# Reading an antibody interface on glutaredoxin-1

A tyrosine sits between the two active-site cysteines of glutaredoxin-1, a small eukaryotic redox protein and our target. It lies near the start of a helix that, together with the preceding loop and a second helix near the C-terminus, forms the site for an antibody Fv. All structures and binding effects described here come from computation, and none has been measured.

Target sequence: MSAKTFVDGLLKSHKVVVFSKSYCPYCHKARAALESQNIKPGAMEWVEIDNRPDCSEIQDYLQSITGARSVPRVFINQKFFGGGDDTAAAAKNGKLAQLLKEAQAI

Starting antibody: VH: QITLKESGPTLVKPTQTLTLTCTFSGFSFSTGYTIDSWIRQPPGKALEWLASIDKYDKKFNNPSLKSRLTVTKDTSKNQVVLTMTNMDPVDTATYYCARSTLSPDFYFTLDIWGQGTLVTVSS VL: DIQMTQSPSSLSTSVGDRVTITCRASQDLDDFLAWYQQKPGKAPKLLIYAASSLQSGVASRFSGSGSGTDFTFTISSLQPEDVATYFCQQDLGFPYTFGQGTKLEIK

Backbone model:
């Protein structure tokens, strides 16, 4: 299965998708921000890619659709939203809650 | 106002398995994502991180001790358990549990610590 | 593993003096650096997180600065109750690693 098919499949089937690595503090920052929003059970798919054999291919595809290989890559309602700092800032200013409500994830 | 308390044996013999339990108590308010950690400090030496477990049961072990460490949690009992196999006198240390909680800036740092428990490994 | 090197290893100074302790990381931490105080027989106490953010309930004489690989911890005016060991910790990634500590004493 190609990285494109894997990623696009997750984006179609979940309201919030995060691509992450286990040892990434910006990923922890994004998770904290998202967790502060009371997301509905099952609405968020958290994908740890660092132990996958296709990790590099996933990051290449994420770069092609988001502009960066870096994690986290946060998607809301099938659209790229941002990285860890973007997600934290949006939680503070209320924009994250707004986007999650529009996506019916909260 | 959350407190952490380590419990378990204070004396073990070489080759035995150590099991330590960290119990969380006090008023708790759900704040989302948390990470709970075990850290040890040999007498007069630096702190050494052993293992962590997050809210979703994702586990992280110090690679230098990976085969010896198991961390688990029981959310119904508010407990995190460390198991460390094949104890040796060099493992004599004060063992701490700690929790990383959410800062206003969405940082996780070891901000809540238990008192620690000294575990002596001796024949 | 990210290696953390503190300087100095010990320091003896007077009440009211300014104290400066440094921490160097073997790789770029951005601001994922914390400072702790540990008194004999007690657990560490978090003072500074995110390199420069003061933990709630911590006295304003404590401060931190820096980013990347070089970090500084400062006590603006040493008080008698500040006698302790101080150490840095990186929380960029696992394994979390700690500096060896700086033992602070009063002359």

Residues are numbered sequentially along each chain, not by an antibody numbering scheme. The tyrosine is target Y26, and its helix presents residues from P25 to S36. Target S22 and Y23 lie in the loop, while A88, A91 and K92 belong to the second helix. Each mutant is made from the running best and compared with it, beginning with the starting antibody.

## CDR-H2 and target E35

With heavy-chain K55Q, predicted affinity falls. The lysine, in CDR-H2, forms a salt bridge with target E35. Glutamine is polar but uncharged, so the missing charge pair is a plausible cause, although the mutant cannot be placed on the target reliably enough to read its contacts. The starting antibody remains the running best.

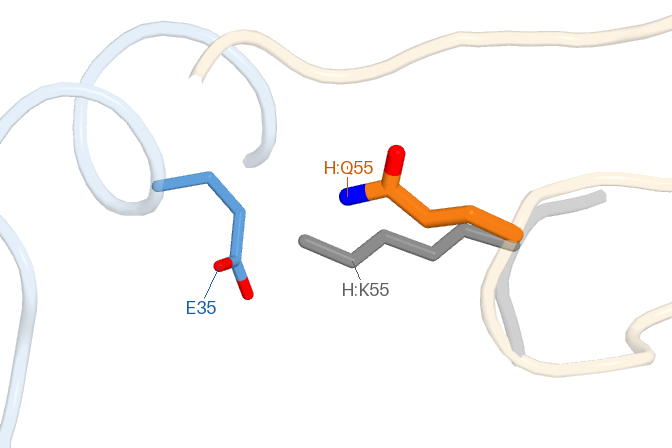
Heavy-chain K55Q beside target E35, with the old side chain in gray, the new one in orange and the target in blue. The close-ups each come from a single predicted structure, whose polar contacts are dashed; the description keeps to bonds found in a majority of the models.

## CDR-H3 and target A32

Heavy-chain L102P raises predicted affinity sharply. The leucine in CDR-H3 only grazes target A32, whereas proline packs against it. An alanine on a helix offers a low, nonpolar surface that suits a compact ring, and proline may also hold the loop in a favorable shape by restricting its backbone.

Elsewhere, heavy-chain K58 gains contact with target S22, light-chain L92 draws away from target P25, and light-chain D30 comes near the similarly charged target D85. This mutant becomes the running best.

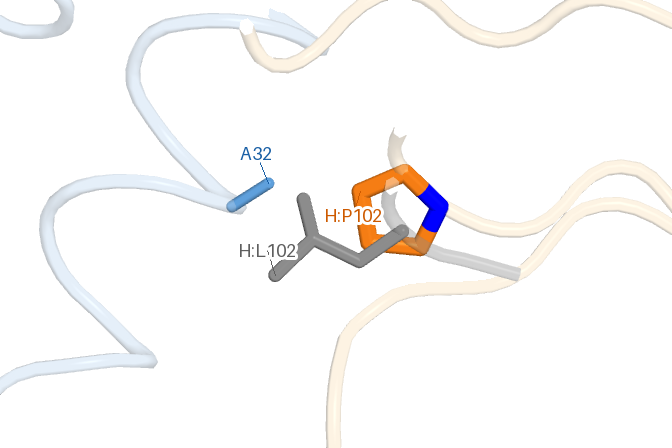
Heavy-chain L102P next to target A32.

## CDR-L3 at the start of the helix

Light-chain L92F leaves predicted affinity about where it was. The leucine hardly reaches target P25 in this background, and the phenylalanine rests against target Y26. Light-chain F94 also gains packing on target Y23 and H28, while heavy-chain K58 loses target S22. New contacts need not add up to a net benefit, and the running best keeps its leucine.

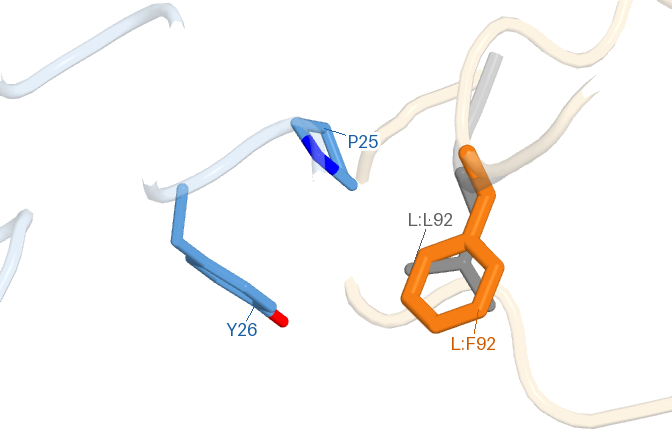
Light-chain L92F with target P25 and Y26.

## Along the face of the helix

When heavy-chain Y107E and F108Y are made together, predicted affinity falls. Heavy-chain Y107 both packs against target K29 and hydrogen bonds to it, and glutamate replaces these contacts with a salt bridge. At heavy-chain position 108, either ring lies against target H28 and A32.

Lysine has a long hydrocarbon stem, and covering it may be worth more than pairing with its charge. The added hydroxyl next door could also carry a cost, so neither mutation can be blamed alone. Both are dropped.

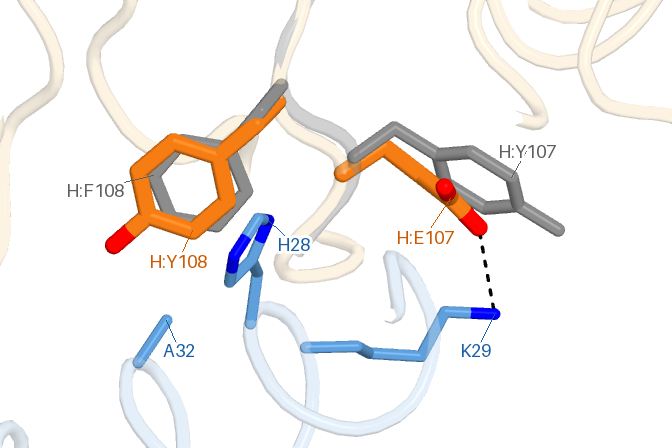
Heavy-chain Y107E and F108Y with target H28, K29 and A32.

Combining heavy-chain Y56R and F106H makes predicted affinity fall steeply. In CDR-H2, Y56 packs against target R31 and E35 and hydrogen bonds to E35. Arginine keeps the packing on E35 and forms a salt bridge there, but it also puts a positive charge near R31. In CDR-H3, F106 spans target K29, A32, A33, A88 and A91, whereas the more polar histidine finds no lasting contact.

# Task to complete
Pictures must be left out when the records are transcribed exactly.

# Solution
# Reading an antibody interface on glutaredoxin-1

A tyrosine sits between the two active-site cysteines of glutaredoxin-1, a small eukaryotic redox protein and our target. It lies near the start of a helix that, together with the preceding loop and a second helix near the C-terminus, forms the site for an antibody Fv. All structures and binding effects described here come from computation, and none has been measured.

Target sequence: MSAKTFVDGLLKSHKVVVFSKSYCPYCHKARAALESQNIKPGAMEWVEIDNRPDCSEIQDYLQSITGARSVPRVFINQKFFGGGDDTAAAAKNGKLAQLLKEAQAI

Starting antibody: VH: QITLKESGPTLVKPTQTLTLTCTFSGFSFSTGYTIDSWIRQPPGKALEWLASIDKYDKKFNNPSLKSRLTVTKDTSKNQVVLTMTNMDPVDTATYYCARSTLSPDFYFTLDIWGQGTLVTVSS VL: DIQMTQSPSSLSTSVGDRVTITCRASQDLDDFLAWYQQKPGKAPKLLIYAASSLQSGVASRFSGSGSGTDFTFTISSLQPEDVATYFCQQDLGFPYTFGQGTKLEIK

Backbone model:
């Protein structure tokens, strides 16, 4: 299965998708921000890619659709939203809650 | 106002398995994502991180001790358990549990610590 | 593993003096650096997180600065109750690693 098919499949089937690595503090920052929003059970798919054999291919595809290989890559309602700092800032200013409500994830 | 308390044996013999339990108590308010950690400090030496477990049961072990460490949690009992196999006198240390909680800036740092428990490994 | 090197290893100074302790990381931490105080027989106490953010309930004489690989911890005016060991910790990634500590004493 190609990285494109894997990623696009997750984006179609979940309201919030995060691509992450286990040892990434910006990923922890994004998770904290998202967790502060009371997301509905099952609405968020958290994908740890660092132990996958296709990790590099996933990051290449994420770069092609988001502009960066870096994690986290946060998607809301099938659209790229941002990285860890973007997600934290949006939680503070209320924009994250707004986007999650529009996506019916909260 | 959350407190952490380590419990378990204070004396073990070489080759035995150590099991330590960290119990969380006090008023708790759900704040989302948390990470709970075990850290040890040999007498007069630096702190050494052993293992962590997050809210979703994702586990992280110090690679230098990976085969010896198991961390688990029981959310119904508010407990995190460390198991460390094949104890040796060099493992004599004060063992701490700690929790990383959410800062206003969405940082996780070891901000809540238990008192620690000294575990002596001796024949 | 990210290696953390503190300087100095010990320091003896007077009440009211300014104290400066440094921490160097073997790789770029951005601001994922914390400072702790540990008194004999007690657990560490978090003072500074995110390199420069003061933990709630911590006295304003404590401060931190820096980013990347070089970090500084400062006590603006040493008080008698500040006698302790101080150490840095990186929380960029696992394994979390700690500096060896700086033992602070009063002359």

Residues are numbered sequentially along each chain, not by an antibody numbering scheme. The tyrosine is target Y26, and its helix presents residues from P25 to S36. Target S22 and Y23 lie in the loop, while A88, A91 and K92 belong to the second helix. Each mutant is made from the running best and compared with it, beginning with the starting antibody.

## CDR-H2 and target E35

With heavy-chain K55Q, predicted affinity falls. The lysine, in CDR-H2, forms a salt bridge with target E35. Glutamine is polar but uncharged, so the missing charge pair is a plausible cause, although the mutant cannot be placed on the target reliably enough to read its contacts. The starting antibody remains the running best.

Heavy-chain K55Q beside target E35, with the old side chain in gray, the new one in orange and the target in blue. The close-ups each come from a single predicted structure, whose polar contacts are dashed; the description keeps to bonds found in a majority of the models.

## CDR-H3 and target A32

Heavy-chain L102P raises predicted affinity sharply. The leucine in CDR-H3 only grazes target A32, whereas proline packs against it. An alanine on a helix offers a low, nonpolar surface that suits a compact ring, and proline may also hold the loop in a favorable shape by restricting its backbone.

Elsewhere, heavy-chain K58 gains contact with target S22, light-chain L92 draws away from target P25, and light-chain D30 comes near the similarly charged target D85. This mutant becomes the running best.

Heavy-chain L102P next to target A32.

## CDR-L3 at the start of the helix

Light-chain L92F leaves predicted affinity about where it was. The leucine hardly reaches target P25 in this background, and the phenylalanine rests against target Y26. Light-chain F94 also gains packing on target Y23 and H28, while heavy-chain K58 loses target S22. New contacts need not add up to a net benefit, and the running best keeps its leucine.

Light-chain L92F with target P25 and Y26.

## Along the face of the helix

When heavy-chain Y107E and F108Y are made together, predicted affinity falls. Heavy-chain Y107 both packs against target K29 and hydrogen bonds to it, and glutamate replaces these contacts with a salt bridge. At heavy-chain position 108, either ring lies against target H28 and A32.

Lysine has a long hydrocarbon stem, and covering it may be worth more than pairing with its charge. The added hydroxyl next door could also carry a cost, so neither mutation can be blamed alone. Both are dropped.

Heavy-chain Y107E and F108Y with target H28, K29 and A32.

Combining heavy-chain Y56R and F106H makes predicted affinity fall steeply. In CDR-H2, Y56 packs against target R31 and E35 and hydrogen bonds to E35. Arginine keeps the packing on E35 and forms a salt bridge there, but it also puts a positive charge near R31. In CDR-H3, F106 spans target K29, A32, A33, A88 and A91, whereas the more polar histidine finds no lasting contact.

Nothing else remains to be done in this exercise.